Huwal lazeee akharajal lazeena kafaroo min ahlil kitaabi min diyaarihim li awwalil Hashr; maa zanantum any yakhrujoo wa zannooo annahum maa ni'atuhum husoonuhum minal laahi faataahumul laahu min haisu lam yahtasiboo wa qazafa fee quloobihimur ru'ba yukhriboona bu yootahum bi aydeehim wa aydil mu'mineena fa'tabiroo yaaa ulil absaar
Öyle bir mabuttur ki kitap ehlinden kafir olanları, ilk defa toplanmaları için ülkelerinden çıkardı; siz, onların çıkacaklarını hiç sanmazdınız, onlar da şüphesiz ki kaleleri, kendilerini Allah'tan korur sanırlardı. Derken Allah, onların hesaplamadıkları yerden gelip çattı da yüreklerine dehşetli bir korku düşürdü, evlerini, kendi elleriyle ve inananların elleriyle yıkmadalar, artık ibret alın ey can gözü açık olanlar.

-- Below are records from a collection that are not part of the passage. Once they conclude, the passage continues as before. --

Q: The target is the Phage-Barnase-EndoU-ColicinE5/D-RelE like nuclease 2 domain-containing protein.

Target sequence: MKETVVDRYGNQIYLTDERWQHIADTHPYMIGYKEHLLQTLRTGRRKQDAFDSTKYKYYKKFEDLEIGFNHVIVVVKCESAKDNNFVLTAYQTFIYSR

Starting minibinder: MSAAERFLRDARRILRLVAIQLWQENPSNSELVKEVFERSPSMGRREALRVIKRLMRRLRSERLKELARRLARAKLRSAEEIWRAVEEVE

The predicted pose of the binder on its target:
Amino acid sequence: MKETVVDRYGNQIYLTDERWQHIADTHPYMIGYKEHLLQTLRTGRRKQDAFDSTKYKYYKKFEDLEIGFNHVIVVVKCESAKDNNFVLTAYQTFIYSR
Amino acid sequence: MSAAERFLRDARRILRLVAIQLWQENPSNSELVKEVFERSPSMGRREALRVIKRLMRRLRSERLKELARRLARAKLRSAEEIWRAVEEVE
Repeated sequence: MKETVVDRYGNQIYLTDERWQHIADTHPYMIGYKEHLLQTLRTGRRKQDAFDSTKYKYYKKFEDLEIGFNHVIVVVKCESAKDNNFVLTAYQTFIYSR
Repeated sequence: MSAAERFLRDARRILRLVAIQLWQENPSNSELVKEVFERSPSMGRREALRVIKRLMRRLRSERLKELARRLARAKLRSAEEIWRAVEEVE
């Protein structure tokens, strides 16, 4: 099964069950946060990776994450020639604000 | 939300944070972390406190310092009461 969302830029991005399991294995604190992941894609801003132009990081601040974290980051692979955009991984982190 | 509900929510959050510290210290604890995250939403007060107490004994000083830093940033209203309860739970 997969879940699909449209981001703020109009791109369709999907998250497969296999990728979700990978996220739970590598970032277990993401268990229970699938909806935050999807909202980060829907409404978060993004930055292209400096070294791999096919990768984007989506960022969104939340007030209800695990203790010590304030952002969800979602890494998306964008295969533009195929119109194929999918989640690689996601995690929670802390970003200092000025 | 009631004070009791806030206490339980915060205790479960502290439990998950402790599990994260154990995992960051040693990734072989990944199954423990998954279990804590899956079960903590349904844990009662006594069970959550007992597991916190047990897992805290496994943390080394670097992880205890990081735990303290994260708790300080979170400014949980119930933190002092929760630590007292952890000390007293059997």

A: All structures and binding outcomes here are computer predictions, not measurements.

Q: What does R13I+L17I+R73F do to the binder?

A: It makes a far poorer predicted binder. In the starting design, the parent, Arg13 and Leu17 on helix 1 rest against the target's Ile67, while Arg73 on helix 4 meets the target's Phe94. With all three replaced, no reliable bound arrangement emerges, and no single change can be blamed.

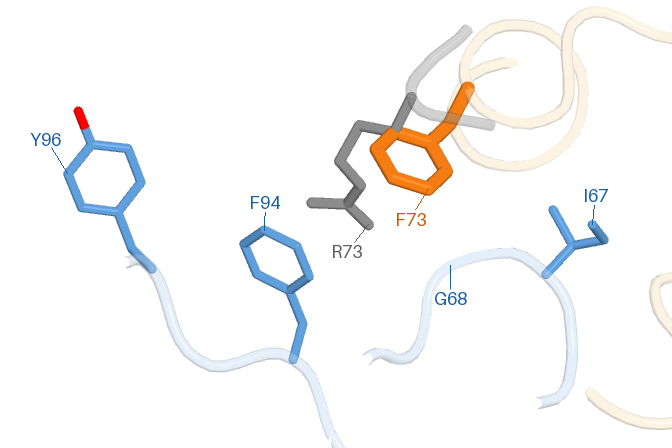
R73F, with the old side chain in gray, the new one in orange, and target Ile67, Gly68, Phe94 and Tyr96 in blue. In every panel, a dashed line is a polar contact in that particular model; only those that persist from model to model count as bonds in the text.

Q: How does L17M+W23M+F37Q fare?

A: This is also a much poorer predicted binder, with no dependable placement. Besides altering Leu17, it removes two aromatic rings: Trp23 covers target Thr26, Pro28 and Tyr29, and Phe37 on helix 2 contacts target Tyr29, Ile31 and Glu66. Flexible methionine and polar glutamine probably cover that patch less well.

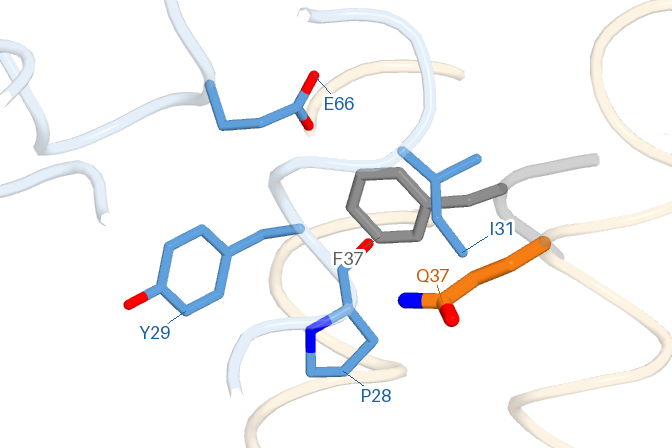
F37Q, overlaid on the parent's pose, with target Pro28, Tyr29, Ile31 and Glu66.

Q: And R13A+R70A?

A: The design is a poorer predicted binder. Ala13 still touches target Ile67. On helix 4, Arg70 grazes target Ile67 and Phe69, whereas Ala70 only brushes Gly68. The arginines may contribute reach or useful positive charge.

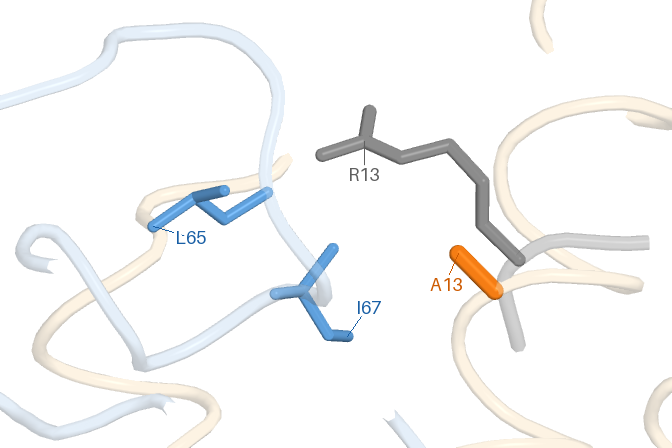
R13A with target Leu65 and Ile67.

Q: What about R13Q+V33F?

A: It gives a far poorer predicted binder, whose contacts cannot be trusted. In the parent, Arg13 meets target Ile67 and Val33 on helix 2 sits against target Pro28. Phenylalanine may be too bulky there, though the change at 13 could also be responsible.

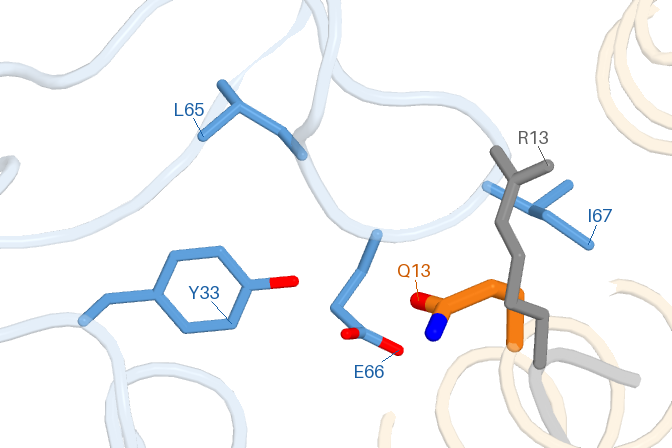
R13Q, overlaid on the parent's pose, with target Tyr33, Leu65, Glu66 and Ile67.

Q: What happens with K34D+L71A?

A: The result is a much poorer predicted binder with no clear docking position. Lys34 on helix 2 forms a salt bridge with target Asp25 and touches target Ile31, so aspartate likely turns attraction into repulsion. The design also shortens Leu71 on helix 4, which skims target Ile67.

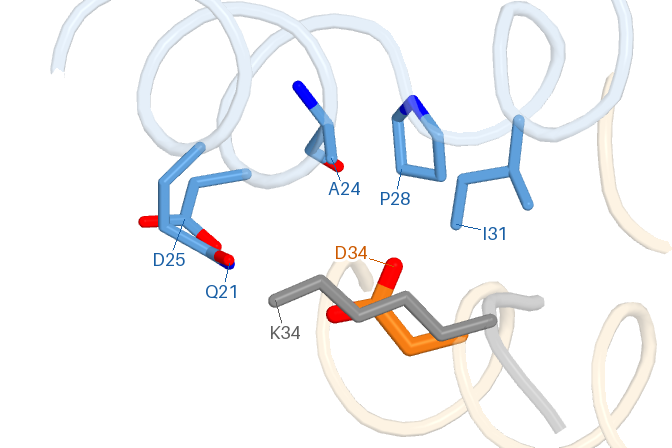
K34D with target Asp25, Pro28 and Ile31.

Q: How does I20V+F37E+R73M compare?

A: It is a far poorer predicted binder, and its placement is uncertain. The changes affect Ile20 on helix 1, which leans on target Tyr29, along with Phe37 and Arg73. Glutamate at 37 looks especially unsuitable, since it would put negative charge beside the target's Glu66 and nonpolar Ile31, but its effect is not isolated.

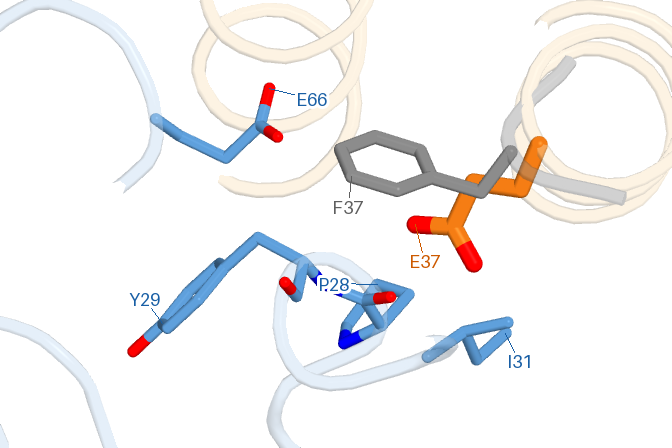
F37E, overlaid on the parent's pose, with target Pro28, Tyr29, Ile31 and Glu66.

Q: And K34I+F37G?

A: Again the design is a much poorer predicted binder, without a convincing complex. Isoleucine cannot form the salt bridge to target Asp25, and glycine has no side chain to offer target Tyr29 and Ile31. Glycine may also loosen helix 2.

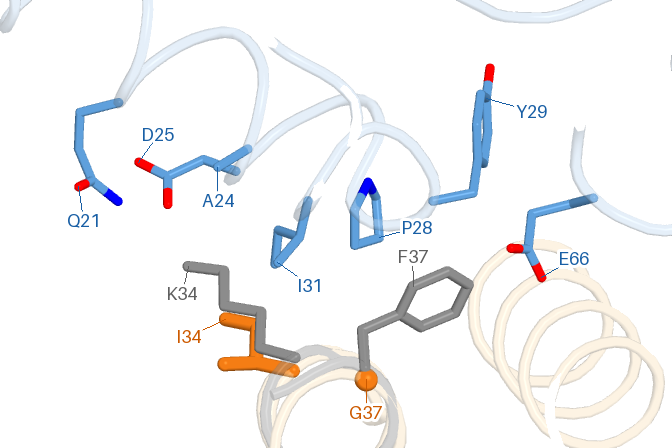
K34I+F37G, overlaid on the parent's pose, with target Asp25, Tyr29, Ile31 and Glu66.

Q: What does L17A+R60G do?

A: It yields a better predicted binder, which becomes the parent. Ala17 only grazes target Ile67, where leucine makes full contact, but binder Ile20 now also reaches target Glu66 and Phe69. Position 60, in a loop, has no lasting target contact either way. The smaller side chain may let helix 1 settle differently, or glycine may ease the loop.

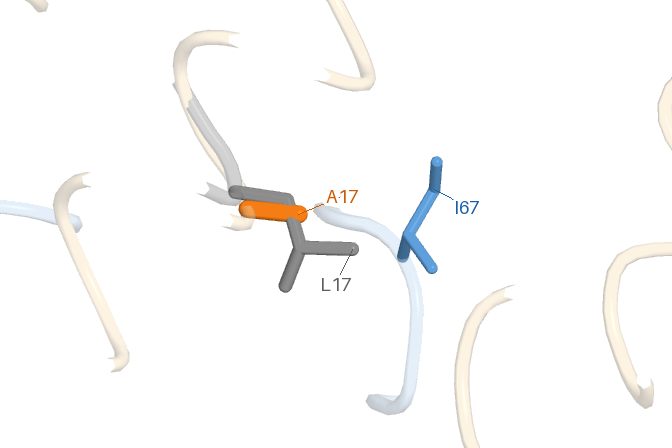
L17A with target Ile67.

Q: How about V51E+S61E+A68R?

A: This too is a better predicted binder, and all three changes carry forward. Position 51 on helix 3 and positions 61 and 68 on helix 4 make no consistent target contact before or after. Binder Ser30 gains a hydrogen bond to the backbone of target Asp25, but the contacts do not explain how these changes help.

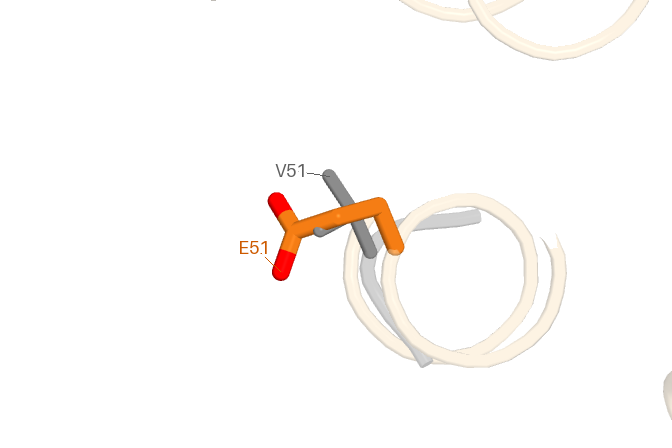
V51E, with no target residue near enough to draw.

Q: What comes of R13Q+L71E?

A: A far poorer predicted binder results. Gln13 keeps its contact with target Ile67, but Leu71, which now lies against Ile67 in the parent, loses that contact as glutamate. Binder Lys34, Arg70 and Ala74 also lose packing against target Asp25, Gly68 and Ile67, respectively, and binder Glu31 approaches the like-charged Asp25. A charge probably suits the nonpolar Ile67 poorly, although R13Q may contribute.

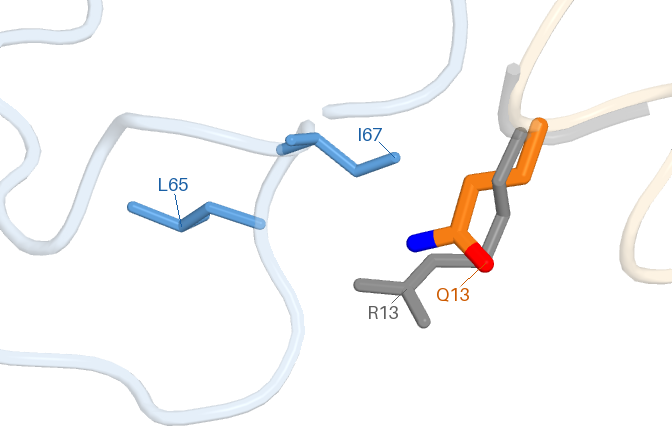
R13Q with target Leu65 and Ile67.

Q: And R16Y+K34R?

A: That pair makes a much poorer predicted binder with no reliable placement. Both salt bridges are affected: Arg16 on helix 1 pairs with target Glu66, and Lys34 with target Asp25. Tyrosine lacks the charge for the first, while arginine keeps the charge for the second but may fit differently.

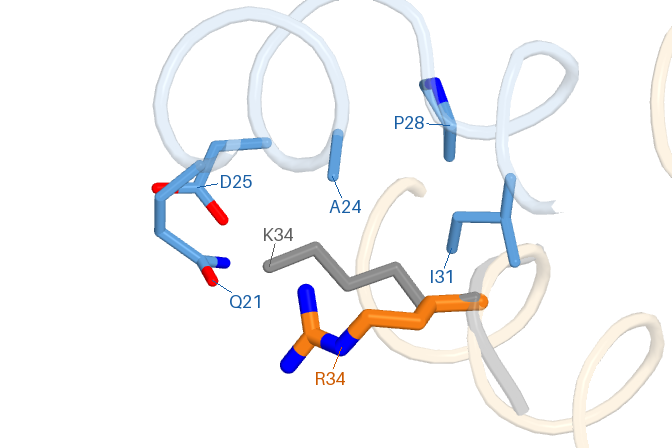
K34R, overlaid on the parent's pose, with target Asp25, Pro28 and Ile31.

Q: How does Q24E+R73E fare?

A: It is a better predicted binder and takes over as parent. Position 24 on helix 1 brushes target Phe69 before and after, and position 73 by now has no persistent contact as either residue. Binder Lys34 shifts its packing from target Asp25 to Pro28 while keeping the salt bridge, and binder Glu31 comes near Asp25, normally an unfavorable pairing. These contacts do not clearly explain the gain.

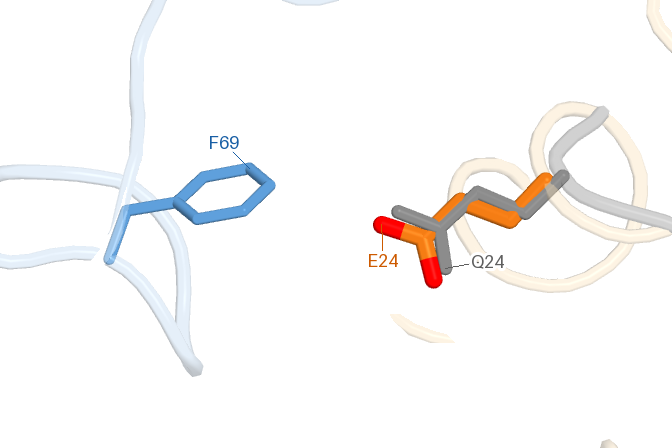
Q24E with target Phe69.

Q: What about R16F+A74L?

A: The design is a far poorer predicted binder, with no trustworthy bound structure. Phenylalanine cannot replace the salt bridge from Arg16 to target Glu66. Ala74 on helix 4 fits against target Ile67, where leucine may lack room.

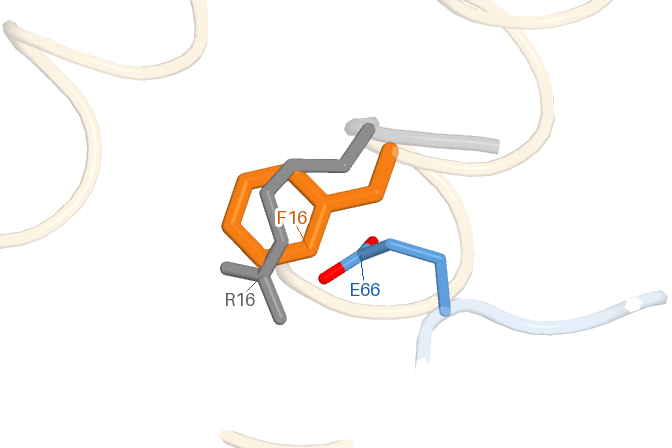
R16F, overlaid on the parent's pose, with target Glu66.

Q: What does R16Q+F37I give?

Maa qata'tum mil leenatin aw taraktumoohaa qaaa'imatan'alaaa usoolihaa fabi iznil laahi wa liyukhziyal faasiqeen
Güzelim hurmalardan kestikleriniz de, kesmeyip öyle boy atmış bir halde bıraktıklarınız da Allah'ın izniyledir gerçekten ve bu da, buyruktan çıkanları horhakir bir hale getirmesi içindir.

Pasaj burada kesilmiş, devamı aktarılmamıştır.